»»

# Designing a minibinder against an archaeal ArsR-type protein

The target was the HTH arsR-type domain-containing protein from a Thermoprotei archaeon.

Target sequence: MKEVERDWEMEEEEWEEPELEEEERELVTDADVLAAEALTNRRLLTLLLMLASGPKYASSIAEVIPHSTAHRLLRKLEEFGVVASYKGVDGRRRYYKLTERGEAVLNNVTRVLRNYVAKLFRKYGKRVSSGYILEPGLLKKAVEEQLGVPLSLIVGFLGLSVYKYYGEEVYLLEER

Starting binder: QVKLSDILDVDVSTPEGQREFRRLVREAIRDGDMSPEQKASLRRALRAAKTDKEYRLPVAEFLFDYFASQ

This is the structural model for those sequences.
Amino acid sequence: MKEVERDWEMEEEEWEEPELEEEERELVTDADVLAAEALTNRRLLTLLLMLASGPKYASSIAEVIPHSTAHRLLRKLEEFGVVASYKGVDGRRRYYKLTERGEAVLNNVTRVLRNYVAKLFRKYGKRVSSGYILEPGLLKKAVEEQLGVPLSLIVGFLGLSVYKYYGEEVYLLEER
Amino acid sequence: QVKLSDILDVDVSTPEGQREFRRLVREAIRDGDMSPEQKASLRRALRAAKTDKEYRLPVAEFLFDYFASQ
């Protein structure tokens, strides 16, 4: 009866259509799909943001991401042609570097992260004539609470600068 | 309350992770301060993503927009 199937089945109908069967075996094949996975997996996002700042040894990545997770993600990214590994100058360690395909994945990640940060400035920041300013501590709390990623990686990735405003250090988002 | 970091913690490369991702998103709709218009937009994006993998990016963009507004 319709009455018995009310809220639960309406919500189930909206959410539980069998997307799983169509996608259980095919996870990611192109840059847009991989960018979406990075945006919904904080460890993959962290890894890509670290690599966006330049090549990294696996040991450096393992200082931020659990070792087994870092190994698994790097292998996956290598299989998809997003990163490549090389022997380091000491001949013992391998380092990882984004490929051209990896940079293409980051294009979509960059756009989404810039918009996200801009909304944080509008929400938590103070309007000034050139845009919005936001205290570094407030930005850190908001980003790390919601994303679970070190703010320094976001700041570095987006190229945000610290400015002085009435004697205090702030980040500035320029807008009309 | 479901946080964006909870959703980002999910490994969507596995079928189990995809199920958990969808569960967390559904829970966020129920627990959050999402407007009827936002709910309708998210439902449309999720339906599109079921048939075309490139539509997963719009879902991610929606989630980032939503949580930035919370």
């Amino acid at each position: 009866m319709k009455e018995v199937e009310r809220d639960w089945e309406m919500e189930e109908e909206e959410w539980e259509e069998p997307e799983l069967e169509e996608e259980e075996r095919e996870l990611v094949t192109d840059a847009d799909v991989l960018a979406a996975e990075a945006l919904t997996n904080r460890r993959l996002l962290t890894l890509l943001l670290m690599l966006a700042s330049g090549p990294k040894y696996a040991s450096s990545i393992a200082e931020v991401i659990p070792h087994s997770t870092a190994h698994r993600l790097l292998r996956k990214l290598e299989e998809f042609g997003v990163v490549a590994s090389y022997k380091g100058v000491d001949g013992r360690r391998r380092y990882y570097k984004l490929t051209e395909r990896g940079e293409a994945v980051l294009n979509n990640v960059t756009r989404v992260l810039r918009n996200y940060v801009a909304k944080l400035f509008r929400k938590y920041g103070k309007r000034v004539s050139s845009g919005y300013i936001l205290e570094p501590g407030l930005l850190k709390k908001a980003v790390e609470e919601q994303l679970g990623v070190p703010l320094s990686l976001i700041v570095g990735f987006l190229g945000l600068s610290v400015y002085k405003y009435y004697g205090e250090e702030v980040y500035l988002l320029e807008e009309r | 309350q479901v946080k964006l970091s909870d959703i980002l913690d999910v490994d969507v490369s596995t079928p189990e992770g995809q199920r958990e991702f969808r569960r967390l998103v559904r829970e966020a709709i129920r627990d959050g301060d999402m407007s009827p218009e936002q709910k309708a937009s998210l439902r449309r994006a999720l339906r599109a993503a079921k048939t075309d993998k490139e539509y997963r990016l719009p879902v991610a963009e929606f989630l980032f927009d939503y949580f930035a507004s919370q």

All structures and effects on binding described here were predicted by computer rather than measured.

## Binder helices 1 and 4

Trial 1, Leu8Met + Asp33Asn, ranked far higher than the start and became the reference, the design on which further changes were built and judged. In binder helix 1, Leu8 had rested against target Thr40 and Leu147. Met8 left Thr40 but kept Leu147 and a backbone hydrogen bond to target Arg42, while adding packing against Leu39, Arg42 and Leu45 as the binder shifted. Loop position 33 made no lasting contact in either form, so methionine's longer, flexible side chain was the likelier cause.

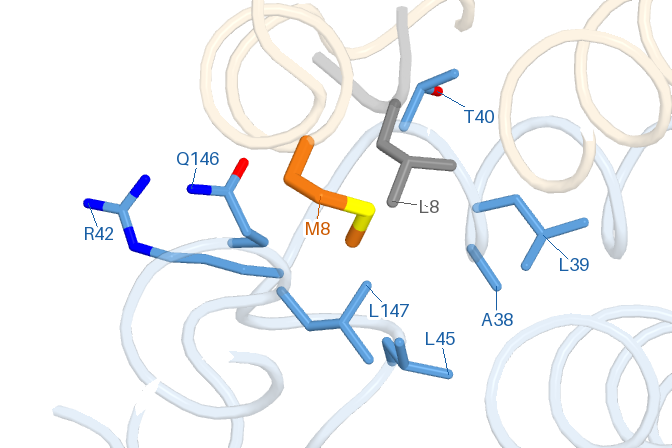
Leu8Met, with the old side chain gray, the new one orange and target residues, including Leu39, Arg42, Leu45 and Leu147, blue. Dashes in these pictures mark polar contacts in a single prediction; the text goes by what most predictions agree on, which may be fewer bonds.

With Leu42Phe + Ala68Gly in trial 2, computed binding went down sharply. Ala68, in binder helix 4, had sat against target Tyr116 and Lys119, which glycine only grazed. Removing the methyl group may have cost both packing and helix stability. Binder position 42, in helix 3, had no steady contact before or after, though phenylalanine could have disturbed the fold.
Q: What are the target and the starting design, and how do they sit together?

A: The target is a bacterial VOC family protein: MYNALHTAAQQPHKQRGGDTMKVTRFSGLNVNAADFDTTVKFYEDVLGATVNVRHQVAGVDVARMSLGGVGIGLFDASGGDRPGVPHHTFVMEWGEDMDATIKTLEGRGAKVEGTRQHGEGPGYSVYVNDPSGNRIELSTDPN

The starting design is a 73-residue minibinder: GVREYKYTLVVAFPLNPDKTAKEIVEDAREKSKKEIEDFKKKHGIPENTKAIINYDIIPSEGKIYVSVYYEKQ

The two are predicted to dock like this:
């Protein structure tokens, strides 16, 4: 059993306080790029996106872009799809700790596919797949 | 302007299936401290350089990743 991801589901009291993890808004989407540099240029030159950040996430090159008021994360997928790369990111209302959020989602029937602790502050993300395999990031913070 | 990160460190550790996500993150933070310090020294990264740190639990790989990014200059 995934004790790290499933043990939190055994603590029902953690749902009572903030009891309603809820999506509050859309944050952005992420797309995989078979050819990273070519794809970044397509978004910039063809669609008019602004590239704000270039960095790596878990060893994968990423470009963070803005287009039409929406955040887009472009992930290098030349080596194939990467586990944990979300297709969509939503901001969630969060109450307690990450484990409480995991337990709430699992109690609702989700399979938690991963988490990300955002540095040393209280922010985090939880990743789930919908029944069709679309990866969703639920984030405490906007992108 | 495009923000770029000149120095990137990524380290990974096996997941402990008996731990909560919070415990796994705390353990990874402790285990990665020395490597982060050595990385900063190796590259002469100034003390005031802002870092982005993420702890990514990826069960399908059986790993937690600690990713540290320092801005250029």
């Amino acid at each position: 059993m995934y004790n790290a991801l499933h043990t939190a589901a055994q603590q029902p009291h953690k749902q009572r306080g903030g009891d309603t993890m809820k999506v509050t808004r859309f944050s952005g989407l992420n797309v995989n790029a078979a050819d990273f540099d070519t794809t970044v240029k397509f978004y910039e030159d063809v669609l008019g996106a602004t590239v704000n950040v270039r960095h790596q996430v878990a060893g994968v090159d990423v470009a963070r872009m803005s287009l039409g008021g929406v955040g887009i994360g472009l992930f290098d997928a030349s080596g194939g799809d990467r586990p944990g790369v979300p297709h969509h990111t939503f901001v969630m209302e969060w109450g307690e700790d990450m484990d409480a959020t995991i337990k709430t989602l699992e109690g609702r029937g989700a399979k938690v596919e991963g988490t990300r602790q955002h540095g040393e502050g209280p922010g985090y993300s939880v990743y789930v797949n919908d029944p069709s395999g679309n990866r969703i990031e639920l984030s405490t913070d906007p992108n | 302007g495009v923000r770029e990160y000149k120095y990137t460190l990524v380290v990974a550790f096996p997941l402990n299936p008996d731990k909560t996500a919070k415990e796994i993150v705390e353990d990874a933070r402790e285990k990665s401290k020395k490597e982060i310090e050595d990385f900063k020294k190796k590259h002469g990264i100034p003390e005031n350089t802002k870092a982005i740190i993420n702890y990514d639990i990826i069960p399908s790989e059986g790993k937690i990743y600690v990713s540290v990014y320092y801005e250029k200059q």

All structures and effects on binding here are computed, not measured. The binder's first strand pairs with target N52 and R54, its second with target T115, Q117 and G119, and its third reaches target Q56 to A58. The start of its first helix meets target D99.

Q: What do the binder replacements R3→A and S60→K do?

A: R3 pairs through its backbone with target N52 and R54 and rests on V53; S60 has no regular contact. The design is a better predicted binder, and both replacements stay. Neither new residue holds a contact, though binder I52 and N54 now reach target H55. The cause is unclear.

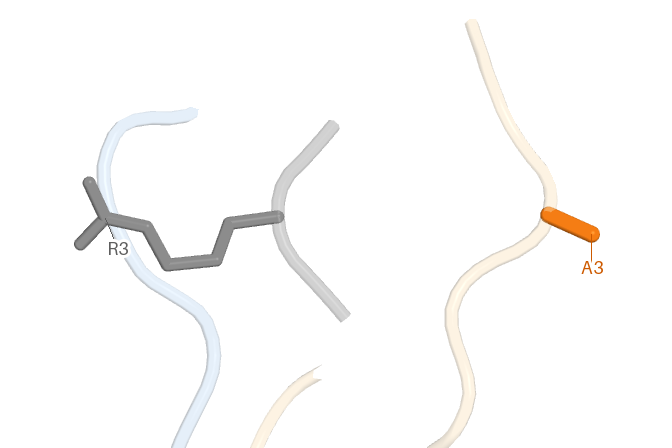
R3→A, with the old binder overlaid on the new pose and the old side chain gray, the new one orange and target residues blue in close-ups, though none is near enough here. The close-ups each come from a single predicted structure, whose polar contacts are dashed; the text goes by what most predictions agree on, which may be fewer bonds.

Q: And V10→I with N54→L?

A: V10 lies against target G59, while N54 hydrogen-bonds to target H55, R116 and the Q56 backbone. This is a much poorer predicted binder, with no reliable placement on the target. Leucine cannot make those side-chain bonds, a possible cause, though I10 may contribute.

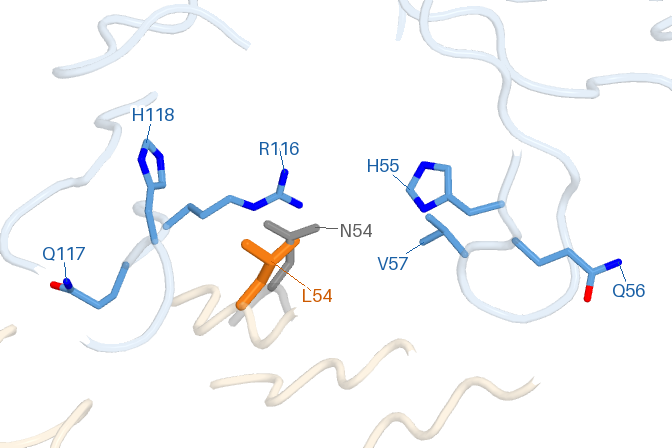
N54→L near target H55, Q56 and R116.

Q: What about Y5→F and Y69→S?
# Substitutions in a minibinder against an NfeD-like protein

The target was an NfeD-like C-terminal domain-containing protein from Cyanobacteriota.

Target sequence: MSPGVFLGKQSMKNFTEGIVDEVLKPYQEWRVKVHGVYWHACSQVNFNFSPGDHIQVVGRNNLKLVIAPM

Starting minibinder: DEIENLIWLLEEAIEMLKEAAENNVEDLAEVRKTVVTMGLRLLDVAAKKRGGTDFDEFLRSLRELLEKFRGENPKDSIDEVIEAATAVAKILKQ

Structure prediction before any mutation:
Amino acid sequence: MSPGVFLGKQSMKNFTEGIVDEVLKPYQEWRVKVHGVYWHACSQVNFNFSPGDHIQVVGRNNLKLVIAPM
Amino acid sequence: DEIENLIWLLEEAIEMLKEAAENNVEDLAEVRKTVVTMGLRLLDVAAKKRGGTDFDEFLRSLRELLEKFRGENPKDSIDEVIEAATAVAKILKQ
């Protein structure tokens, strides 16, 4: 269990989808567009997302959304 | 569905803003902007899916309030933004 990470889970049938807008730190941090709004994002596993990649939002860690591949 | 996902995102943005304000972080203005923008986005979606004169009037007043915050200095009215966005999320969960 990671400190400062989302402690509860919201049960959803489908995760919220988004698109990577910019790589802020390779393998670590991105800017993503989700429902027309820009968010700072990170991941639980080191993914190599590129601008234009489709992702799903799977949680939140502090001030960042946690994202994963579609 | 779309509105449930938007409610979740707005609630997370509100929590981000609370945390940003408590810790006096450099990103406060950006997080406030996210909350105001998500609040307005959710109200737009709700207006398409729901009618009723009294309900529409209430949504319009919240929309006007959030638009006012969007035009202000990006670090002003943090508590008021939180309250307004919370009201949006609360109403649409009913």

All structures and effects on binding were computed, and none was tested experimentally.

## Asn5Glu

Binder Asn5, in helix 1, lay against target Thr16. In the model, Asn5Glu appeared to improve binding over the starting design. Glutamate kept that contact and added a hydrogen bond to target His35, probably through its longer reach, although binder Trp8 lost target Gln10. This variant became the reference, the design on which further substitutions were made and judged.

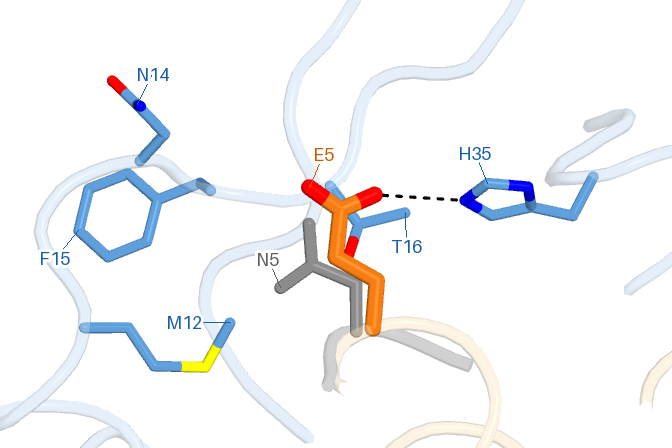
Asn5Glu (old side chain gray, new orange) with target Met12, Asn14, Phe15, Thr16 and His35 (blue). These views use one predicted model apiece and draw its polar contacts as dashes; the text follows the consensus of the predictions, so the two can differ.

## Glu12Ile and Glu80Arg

««

- **TO DO**:
Look through the records for the word "measured". Every line that has it should be copied.

- **ANSWER FOR THIS EXERCISE**:
All structures and effects on binding described here were predicted by computer rather than measured.
All structures and effects on binding here are computed, not measured. The binder's first strand pairs with target N52 and R54, its second with target T115, Q117 and G119, and its third reaches target Q56 to A58. The start of its first helix meets target D99.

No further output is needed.